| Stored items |
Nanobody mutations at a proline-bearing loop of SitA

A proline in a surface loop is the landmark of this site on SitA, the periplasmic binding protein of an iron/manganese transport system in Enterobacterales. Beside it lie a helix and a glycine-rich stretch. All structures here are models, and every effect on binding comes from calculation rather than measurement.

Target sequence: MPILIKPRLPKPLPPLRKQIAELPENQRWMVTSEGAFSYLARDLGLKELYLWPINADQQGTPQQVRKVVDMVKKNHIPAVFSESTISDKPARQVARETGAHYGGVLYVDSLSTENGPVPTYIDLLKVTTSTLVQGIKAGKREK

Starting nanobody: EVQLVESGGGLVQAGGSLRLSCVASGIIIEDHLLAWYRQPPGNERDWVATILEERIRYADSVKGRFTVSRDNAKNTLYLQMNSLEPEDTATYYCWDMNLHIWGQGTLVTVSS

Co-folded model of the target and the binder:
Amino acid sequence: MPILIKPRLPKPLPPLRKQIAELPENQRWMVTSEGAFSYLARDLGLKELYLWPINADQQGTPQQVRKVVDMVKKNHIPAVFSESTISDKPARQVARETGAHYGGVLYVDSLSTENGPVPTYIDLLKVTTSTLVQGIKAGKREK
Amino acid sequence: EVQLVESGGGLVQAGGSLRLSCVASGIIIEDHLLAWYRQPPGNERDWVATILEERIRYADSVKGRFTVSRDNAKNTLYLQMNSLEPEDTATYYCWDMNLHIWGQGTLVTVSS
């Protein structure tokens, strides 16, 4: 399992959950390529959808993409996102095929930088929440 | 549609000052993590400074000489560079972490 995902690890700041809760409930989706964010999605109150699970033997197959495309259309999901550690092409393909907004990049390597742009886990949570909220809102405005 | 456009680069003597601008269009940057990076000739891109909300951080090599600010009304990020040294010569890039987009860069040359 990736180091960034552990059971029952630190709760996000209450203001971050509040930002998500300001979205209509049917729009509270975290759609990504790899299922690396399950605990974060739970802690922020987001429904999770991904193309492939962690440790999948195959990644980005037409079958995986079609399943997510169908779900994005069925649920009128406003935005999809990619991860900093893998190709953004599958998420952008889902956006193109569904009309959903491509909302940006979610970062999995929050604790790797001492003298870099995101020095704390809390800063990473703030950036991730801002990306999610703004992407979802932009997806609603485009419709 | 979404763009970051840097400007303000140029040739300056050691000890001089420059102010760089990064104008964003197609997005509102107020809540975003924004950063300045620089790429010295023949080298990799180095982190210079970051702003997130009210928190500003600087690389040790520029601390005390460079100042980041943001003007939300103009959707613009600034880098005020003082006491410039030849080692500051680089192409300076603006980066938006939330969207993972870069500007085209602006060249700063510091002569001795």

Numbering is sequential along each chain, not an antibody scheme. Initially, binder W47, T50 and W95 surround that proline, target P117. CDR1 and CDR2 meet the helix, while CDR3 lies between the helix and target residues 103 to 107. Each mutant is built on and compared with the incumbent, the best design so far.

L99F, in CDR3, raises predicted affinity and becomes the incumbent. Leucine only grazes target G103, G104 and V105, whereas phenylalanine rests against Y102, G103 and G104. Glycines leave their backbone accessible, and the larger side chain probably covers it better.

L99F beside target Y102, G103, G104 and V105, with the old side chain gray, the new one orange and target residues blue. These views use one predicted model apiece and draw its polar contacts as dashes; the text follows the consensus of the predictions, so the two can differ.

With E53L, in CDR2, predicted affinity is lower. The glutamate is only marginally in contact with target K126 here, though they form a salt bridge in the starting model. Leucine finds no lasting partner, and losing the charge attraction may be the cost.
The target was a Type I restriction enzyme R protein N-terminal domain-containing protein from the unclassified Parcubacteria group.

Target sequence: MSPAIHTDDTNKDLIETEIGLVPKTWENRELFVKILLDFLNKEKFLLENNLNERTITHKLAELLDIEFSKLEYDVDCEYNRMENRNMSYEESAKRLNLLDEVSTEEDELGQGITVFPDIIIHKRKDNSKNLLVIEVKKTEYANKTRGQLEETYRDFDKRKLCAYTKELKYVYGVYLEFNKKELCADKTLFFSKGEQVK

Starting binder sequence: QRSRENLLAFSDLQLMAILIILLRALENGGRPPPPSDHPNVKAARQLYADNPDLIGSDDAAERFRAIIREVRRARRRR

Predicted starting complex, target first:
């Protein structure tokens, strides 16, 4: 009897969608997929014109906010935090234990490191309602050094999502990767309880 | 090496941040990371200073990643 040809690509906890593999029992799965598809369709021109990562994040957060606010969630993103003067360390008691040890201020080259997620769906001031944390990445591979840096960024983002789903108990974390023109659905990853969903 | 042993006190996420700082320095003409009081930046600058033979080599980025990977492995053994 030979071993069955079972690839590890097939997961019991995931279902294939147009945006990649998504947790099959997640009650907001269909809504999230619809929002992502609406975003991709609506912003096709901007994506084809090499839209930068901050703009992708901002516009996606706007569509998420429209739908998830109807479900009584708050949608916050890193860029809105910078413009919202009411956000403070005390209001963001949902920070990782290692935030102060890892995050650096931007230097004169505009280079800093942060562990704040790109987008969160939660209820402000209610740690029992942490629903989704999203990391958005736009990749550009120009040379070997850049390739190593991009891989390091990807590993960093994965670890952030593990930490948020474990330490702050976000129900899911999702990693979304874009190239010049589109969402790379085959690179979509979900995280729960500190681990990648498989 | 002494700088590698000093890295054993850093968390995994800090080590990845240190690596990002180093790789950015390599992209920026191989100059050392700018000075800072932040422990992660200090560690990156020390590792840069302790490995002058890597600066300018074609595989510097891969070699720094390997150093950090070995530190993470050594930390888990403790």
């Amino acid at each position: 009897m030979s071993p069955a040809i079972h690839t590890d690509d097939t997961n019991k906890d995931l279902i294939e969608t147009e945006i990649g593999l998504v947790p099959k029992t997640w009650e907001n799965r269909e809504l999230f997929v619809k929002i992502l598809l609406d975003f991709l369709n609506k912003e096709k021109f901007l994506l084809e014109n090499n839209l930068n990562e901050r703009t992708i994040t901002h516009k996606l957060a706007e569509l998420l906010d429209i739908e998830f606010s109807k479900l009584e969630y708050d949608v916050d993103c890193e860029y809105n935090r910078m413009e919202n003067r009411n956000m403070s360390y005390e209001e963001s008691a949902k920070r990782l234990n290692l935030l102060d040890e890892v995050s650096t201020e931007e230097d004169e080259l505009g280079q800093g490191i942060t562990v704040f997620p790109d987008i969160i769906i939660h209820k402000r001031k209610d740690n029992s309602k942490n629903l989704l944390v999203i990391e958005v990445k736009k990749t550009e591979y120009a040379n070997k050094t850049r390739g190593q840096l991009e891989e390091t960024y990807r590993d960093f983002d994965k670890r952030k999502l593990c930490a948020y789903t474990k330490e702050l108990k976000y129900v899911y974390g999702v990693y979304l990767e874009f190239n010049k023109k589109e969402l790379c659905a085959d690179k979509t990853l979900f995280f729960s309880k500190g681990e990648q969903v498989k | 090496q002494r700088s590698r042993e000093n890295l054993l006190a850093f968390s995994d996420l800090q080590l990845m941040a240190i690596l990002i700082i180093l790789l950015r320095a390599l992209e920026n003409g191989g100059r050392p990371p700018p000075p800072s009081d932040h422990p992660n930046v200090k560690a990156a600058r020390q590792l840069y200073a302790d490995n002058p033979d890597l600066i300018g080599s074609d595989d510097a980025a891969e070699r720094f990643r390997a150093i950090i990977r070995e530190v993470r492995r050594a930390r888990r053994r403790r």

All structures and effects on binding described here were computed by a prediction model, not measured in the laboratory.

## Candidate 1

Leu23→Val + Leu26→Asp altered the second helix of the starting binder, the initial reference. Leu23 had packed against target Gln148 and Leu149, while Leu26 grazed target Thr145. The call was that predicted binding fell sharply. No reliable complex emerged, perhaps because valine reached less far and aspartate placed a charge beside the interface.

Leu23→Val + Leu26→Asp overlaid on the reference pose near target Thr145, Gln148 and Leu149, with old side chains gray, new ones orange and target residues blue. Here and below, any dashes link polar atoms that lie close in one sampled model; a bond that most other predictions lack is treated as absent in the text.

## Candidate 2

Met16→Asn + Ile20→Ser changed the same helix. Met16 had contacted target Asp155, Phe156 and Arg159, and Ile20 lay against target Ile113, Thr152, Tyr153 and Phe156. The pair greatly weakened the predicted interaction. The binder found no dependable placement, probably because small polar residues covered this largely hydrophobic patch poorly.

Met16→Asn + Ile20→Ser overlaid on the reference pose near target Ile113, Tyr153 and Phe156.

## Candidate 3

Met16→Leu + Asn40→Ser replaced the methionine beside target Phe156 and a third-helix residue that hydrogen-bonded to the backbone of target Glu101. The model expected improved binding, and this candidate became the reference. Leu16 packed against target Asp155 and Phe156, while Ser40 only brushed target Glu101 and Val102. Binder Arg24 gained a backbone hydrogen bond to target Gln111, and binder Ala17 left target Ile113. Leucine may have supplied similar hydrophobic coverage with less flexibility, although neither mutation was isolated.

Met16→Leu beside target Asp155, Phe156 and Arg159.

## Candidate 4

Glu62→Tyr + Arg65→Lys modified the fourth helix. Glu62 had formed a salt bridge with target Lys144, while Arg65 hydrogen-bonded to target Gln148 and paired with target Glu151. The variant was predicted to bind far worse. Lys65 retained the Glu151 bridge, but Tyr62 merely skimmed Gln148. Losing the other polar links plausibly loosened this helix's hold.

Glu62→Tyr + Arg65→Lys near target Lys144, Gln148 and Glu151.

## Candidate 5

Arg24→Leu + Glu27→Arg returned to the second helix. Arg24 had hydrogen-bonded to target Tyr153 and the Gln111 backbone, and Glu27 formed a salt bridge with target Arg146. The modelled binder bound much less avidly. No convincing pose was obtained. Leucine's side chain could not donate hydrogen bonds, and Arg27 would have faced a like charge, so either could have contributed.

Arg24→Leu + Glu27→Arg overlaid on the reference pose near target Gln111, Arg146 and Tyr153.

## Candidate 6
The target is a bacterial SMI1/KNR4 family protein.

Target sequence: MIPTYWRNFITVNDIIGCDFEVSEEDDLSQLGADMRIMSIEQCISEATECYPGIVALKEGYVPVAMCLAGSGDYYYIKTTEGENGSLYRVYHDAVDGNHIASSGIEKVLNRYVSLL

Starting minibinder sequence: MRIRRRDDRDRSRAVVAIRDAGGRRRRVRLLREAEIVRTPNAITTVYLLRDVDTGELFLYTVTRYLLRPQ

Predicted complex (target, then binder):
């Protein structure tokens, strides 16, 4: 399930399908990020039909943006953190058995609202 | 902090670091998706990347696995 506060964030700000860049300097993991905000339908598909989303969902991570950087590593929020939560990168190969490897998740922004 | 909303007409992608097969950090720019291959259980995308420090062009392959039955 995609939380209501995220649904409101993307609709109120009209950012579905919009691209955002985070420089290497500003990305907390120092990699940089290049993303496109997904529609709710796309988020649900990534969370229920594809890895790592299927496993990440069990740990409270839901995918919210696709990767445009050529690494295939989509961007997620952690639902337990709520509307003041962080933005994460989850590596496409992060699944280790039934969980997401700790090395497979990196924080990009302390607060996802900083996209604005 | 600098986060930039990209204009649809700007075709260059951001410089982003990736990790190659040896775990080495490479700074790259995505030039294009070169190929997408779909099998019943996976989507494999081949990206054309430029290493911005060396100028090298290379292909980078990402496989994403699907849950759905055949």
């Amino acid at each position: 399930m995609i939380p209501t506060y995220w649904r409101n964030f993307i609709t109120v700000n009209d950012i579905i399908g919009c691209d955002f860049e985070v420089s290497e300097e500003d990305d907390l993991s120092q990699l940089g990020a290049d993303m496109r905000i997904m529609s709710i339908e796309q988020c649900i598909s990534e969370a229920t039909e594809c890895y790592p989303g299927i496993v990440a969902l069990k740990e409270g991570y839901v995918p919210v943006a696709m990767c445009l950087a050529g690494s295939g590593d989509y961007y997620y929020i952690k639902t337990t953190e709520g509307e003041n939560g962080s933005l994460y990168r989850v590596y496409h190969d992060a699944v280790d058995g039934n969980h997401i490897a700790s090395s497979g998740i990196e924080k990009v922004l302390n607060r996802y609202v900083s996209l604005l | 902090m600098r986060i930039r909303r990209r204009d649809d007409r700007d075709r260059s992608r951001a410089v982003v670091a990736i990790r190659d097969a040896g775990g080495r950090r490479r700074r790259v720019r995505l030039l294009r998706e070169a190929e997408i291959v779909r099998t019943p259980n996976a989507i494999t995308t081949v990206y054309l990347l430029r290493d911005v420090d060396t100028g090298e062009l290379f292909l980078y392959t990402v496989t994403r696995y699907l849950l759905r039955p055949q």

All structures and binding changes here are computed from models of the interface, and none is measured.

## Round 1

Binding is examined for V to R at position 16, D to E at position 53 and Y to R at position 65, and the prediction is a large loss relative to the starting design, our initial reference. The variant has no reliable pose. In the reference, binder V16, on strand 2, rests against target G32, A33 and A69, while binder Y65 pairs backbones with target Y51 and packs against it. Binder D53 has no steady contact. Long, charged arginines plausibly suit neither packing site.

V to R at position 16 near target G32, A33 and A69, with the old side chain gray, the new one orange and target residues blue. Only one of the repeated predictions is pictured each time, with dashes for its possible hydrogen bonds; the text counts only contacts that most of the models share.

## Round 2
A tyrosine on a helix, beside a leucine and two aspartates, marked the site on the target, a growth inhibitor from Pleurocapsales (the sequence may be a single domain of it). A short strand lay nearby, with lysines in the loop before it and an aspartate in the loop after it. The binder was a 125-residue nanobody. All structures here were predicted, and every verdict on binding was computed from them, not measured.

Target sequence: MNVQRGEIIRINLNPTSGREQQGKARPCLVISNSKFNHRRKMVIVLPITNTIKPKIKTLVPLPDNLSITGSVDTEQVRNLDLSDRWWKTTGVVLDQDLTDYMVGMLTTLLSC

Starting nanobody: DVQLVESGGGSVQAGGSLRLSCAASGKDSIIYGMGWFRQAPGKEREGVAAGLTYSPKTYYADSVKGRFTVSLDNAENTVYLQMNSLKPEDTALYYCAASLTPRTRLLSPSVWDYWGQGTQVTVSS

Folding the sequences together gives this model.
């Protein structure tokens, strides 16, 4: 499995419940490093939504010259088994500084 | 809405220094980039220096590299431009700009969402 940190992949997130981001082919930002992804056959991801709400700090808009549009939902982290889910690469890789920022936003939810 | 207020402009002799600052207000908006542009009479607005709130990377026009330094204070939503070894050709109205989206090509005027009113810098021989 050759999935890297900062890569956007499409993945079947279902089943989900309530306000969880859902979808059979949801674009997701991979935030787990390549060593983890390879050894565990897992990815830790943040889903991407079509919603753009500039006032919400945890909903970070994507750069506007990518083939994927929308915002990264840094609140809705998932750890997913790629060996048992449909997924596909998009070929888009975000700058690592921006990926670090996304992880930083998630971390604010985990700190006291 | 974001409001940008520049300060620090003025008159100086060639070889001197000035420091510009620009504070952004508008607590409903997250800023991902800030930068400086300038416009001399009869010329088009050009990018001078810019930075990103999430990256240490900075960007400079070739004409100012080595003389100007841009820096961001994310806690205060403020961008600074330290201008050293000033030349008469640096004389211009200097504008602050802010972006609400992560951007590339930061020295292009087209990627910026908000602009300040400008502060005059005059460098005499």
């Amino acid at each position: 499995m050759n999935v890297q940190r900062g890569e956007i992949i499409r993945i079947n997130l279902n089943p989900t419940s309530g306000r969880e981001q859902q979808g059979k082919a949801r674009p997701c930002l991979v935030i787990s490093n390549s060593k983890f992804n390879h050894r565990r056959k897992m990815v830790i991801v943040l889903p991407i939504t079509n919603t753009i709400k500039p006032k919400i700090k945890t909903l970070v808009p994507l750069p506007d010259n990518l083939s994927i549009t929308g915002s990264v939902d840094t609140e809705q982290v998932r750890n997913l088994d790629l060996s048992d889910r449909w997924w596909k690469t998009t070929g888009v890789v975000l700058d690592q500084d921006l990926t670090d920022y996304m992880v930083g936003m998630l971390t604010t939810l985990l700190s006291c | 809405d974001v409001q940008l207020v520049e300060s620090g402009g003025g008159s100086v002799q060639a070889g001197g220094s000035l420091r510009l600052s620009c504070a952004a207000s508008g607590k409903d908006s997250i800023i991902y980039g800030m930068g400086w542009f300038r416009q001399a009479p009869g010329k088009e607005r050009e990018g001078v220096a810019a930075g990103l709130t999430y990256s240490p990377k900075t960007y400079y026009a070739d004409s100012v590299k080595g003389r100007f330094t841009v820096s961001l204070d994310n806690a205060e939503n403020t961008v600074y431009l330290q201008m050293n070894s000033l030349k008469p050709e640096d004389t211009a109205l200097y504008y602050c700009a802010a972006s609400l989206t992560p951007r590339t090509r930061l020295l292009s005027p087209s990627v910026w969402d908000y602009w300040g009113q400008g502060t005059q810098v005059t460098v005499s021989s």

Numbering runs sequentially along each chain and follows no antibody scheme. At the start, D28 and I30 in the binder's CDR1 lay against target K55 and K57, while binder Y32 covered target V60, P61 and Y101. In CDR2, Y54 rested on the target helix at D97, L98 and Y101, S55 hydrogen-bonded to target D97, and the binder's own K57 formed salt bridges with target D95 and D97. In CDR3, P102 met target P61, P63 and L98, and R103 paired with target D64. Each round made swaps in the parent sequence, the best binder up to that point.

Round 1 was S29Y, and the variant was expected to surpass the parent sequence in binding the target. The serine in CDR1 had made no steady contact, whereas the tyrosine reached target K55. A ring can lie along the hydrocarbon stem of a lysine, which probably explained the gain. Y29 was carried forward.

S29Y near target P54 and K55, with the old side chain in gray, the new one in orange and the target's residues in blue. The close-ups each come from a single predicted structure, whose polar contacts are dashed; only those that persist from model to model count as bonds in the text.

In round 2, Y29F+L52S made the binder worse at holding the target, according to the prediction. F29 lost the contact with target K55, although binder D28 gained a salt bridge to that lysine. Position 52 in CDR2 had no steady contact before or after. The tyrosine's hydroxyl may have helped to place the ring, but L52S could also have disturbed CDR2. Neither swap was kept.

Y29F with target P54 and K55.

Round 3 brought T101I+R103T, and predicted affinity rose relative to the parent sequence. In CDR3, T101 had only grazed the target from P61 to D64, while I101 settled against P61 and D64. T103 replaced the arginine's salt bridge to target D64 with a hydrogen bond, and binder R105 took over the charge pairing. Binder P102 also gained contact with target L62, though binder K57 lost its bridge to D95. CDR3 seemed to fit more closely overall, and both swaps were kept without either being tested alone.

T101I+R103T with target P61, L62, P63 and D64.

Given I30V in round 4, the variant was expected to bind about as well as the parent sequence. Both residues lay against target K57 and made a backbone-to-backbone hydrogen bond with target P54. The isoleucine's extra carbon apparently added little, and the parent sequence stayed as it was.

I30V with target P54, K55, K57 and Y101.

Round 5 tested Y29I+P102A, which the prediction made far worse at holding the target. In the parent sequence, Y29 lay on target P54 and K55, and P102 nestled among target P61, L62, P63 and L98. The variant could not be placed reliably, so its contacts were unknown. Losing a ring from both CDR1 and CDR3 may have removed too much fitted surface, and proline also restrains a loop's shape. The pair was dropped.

| Your goal |
Work through the records above and count the lines that hold the string "measured". Please give only that figure.

| Task response |
3